Researchers at Australia National University have developed a miniaturised gas sensor to continuously monitor air quality in our vehicles.

Well known for its clean air, Australia ranks among the top 10 countries globally in terms of overall air quality. However, even at low levels, air pollution can negatively impact our health. Although particulate matter from dust storms and bushfires causes extreme air pollution events regionally, motor vehicles and road traffic are the main generators of pollution in urban areas.

Sitting in traffic can literally be a threat to your health. Gasoline-powered vehicles produce the pollutant nitrogen dioxide (NO2) and are the highest contributors to NO2 emissions in Australia. Exposure to this gas can increase a person’s vulnerability to, and the severity of, asthma and respiratory infections and can irreversibly damage the human respiratory tract. Long-term exposure will reduce a person’s sense of smell and can cause chronic lung disease.

Even drivers of electric vehicles (EVs) can be exposed to high levels of this toxic gas. While sitting in traffic, exhaust from other cars can enter and become trapped within a vehicle. In daily traffic, NO2 levels inside a car can be 10 times higher than the air outside.

The levels of the major air pollutants, such as carbon monoxide, sulphur dioxide, NO2, ozone and particulate matter, are monitored by the Australian government This information is reported on weather and air quality apps and websites and in daily news. However, the numbers you see are not reporting the air quality in your vicinity. The equipment for measuring air pollutants is stored in air quality monitoring stations (AQMS), so the air quality report is for the station’s location. In addition to poor geographical resolution, our current air monitoring systems rely on specialised large-footprint instruments that require trained personnel to operate. Air sampling is not continuous, and instrument processing causes a delay in getting the analysis. Real-time, local measurement of NO2 pollution is not available in a crucial location – our vehicles.
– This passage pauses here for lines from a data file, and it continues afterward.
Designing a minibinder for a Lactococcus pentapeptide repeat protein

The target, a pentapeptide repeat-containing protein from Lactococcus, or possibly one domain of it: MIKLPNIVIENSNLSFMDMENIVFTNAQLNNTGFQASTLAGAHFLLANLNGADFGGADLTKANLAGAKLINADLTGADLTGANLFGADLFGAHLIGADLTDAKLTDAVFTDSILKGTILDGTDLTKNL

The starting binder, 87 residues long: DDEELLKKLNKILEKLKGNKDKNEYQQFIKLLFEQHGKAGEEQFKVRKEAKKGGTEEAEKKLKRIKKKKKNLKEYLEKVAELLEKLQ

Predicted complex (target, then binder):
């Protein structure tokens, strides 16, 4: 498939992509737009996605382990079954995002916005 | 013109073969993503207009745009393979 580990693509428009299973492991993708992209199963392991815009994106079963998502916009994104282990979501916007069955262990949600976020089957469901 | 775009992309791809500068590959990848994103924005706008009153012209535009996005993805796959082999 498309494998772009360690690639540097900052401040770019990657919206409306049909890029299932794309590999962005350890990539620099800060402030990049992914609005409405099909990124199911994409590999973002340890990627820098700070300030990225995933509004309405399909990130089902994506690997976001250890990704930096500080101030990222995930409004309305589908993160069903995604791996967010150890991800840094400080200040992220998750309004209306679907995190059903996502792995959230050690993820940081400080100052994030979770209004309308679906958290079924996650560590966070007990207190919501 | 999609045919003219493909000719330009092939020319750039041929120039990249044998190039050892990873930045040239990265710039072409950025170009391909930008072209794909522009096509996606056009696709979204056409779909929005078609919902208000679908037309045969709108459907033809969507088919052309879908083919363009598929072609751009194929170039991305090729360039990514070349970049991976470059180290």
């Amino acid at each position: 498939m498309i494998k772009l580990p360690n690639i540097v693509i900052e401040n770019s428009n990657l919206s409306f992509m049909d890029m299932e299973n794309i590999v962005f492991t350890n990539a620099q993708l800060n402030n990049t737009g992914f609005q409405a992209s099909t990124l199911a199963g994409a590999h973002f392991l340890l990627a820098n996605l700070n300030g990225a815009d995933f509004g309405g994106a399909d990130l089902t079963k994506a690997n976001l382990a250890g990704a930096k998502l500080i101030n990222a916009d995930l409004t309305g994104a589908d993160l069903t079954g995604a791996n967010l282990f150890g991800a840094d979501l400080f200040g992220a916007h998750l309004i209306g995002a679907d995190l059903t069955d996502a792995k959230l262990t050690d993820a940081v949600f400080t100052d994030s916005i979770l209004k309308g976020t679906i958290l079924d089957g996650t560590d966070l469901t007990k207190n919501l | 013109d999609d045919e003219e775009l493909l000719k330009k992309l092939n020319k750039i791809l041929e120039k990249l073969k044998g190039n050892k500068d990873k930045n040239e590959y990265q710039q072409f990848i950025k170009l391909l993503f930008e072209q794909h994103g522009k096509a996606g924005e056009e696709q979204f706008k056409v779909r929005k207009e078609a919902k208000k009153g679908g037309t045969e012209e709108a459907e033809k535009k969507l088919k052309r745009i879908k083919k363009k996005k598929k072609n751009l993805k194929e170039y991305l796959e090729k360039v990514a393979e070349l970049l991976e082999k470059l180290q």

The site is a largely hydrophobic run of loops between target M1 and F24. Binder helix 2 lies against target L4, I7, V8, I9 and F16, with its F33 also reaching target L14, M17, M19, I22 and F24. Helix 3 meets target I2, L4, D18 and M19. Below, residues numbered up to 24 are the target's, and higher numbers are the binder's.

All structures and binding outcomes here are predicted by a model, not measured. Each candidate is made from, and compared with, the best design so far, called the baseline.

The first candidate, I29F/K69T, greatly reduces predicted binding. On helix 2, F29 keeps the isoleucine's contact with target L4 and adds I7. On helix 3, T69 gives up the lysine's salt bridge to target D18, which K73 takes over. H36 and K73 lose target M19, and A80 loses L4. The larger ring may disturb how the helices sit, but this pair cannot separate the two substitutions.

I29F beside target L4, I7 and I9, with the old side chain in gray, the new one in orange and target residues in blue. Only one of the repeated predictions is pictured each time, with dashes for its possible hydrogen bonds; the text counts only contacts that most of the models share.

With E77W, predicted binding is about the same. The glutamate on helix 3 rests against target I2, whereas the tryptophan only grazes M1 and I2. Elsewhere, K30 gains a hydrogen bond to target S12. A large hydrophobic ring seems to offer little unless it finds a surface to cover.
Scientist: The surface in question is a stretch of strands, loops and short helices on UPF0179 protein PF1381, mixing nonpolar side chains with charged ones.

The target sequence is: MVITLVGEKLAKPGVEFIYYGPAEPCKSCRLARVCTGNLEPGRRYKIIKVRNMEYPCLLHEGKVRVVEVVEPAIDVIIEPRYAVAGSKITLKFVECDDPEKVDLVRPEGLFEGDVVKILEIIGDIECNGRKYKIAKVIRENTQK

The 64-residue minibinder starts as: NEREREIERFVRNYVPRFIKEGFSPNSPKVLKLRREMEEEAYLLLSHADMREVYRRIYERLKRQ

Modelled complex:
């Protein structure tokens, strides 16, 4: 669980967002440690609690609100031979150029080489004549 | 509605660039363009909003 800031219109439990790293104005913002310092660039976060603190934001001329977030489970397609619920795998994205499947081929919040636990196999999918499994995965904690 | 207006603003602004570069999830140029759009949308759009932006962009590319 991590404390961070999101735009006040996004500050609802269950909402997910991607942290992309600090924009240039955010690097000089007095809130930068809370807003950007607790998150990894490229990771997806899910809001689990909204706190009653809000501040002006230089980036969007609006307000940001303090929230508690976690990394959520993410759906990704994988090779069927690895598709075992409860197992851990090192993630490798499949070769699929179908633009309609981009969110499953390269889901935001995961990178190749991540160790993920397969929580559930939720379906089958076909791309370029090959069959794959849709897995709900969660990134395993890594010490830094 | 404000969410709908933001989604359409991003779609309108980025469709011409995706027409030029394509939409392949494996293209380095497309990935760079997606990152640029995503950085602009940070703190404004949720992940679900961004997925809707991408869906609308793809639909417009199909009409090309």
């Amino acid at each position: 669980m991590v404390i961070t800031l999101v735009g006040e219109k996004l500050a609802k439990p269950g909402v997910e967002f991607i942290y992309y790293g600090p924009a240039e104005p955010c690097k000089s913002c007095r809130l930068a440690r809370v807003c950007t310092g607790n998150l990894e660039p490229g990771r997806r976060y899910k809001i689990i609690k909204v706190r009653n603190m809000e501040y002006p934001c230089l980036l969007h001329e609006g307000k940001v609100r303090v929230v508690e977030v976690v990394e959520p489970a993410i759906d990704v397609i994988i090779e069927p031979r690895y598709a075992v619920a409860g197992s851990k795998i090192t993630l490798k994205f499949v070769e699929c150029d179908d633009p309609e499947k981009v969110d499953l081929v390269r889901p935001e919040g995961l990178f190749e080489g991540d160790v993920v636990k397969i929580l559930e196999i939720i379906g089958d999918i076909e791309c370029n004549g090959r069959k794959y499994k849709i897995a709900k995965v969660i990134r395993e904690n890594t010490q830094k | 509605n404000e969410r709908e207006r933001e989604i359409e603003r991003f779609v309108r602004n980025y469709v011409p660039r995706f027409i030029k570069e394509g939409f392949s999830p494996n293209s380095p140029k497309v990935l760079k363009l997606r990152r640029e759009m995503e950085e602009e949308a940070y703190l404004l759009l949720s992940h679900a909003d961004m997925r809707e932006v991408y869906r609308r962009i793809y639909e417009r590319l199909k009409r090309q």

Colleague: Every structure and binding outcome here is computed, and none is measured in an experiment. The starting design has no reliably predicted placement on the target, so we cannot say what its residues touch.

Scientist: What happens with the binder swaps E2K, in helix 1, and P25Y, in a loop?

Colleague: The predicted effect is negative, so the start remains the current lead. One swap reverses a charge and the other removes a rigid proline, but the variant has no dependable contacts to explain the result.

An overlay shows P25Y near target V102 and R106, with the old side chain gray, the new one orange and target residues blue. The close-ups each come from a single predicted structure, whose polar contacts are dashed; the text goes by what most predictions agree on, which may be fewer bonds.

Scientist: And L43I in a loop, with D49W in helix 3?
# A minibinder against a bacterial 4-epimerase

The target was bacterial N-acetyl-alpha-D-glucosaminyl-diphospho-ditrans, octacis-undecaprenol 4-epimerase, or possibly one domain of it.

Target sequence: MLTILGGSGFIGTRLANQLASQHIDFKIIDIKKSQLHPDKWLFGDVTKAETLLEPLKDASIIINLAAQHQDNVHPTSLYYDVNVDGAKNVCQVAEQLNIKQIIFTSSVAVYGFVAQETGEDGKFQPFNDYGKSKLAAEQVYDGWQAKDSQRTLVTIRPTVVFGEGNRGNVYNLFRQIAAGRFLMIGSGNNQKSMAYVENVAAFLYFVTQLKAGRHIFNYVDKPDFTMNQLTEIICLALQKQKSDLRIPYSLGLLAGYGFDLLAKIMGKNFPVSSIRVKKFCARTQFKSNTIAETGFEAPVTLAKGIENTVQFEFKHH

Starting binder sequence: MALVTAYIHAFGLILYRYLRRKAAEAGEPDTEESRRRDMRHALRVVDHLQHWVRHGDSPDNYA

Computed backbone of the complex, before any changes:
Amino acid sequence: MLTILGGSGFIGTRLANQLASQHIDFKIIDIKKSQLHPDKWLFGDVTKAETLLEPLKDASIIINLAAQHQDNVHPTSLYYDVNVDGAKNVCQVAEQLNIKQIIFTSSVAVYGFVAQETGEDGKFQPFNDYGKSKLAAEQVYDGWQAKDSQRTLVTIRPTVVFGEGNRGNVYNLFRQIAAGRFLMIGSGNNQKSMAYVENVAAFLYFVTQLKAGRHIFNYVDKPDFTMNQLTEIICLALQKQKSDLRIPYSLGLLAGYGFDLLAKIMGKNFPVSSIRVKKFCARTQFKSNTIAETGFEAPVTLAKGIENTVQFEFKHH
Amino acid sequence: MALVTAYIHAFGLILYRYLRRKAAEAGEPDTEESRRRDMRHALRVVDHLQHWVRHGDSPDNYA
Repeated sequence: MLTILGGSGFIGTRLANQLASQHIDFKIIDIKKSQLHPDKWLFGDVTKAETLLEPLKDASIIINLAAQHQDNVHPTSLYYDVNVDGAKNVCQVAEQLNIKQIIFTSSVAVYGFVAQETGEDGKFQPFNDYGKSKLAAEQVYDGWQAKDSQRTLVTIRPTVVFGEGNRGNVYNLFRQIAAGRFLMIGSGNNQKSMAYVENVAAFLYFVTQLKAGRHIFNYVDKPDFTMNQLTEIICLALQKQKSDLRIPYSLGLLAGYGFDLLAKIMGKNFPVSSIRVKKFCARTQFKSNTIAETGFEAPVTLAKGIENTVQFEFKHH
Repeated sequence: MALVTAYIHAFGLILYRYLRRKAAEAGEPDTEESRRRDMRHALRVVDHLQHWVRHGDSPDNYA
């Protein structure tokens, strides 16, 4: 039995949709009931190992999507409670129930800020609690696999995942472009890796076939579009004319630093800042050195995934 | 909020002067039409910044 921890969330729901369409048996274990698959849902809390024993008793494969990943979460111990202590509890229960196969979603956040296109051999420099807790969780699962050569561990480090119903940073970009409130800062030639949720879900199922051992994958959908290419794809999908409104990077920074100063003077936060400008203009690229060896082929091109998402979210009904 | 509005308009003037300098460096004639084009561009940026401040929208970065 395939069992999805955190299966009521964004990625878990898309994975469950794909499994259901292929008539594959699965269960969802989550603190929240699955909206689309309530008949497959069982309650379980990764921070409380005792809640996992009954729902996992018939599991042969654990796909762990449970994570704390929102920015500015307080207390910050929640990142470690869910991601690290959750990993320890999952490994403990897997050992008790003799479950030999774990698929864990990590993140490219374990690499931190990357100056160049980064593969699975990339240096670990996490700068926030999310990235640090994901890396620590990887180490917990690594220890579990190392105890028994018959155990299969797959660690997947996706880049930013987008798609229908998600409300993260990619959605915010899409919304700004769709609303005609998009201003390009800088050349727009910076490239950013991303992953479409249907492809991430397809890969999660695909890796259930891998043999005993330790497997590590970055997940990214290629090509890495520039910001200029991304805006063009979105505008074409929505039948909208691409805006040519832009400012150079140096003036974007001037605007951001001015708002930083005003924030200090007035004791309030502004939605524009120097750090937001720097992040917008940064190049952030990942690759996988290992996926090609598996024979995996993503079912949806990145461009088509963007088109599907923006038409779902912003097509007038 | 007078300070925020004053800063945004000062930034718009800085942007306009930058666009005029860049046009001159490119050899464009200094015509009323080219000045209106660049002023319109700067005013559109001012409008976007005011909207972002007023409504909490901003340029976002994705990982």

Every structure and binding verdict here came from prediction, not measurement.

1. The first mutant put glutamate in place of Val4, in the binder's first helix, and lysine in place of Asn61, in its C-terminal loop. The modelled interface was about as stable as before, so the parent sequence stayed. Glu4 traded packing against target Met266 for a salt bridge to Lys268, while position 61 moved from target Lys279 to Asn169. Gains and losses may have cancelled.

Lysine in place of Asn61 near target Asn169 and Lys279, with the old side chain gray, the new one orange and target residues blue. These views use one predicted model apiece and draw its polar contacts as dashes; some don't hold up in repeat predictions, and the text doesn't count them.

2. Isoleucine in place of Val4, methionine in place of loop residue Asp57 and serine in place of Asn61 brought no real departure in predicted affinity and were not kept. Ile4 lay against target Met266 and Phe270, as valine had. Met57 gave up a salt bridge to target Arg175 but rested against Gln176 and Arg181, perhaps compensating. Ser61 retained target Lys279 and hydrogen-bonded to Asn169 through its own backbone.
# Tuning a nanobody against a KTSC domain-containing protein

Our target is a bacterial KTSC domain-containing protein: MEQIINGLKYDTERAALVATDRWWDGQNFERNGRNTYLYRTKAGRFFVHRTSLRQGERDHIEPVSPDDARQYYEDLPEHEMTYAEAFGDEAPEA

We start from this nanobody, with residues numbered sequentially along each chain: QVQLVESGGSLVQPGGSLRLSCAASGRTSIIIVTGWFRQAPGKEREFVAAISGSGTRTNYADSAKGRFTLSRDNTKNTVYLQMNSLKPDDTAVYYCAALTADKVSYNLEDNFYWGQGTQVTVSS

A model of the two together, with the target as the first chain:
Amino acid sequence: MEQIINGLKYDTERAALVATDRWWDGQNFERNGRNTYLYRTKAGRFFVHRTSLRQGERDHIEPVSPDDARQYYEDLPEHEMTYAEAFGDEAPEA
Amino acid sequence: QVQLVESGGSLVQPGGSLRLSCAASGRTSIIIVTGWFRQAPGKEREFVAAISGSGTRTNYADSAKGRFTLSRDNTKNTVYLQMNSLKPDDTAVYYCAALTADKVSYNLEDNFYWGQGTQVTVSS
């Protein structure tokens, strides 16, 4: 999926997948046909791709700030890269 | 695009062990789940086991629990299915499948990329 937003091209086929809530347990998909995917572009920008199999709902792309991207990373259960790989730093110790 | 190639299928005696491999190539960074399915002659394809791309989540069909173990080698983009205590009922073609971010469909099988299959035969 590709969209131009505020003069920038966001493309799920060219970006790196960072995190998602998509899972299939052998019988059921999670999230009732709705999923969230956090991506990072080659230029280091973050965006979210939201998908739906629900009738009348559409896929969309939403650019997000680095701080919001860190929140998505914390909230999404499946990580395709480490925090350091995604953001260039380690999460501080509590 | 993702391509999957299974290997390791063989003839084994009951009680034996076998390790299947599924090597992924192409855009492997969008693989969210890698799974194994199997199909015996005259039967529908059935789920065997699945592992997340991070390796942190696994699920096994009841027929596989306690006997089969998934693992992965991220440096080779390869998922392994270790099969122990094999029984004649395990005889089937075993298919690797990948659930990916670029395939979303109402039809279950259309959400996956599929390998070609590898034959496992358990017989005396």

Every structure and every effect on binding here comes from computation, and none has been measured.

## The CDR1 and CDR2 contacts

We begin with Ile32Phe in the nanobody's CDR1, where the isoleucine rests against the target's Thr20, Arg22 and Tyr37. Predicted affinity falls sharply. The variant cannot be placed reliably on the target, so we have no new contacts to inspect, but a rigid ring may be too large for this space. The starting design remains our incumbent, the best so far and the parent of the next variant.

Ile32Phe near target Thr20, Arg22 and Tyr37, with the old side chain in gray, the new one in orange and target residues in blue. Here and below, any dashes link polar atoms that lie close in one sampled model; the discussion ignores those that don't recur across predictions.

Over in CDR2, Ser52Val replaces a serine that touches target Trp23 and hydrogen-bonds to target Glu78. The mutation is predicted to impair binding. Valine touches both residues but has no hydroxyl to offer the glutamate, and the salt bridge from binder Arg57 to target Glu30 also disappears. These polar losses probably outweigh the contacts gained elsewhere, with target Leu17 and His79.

Chemiresistive sensing is one of the most promising technologies for portable and miniaturised chemical sensing. Chemiresistive materials experience changes in electrical resistance in response to changes in the nearby chemical environment. Recently, there have been growing efforts to develop microchip-based chemical sensors operating at room temperature with high sensitivity, selectivity, spatial and temporal resolution, long-term stability, and cost-effectiveness.

Shiyu Wei, a PhD student of Prof. Lan Fu in The Australian National University’s Department of Electronic Materials Engineering, has taken on this challenge, developing a highly performing miniaturised gas sensors containing chemiresistive indium phosphide (InP) vertical nanowire arrays. Chemical adsorption of NO2 onto the InP surface increases the wire’s resistance, resulting in measurable change in the electrical current. Nanostructuring of the InP creates a high surface-to-volume ratio that allows more efficient gas adsorption and resistive change for greater sensing performance.

Working hand in hand with Dr Kaushal Vora and the staff of ANFF-ACT, Ms Wei optimized various parameters of her design, including array geometry and nanowire diameter and length. Under Dr Vora’s guidance, she mastered the art of fine tuning her fabrication method and troubleshooting her design to successfully produce one of the world’s best chemical sensors that selectively detects NO2.

The Fu research group’s proof-of-concept device is a game changer for air pollution monitoring, providing local data in real-time with outstanding selectivity. Current instruments have limited sensitivity at parts per million. Their chemiresistive InP gas sensor can detect amounts as little as 3.1 parts per billion, which is necessary to accurately measure repeated exposures to this chemical at the relevant concentration levels.

At less than 5 mm x 5 mm in size, this miniaturised sensor has the potential for integration into the on-board electronics in our vehicles. Providing real-time data on NO2 levels in a car’s interior will provide drivers with critical information to limit their exposure to this toxic gas with simple actions such as recirculating the air and closing the windows.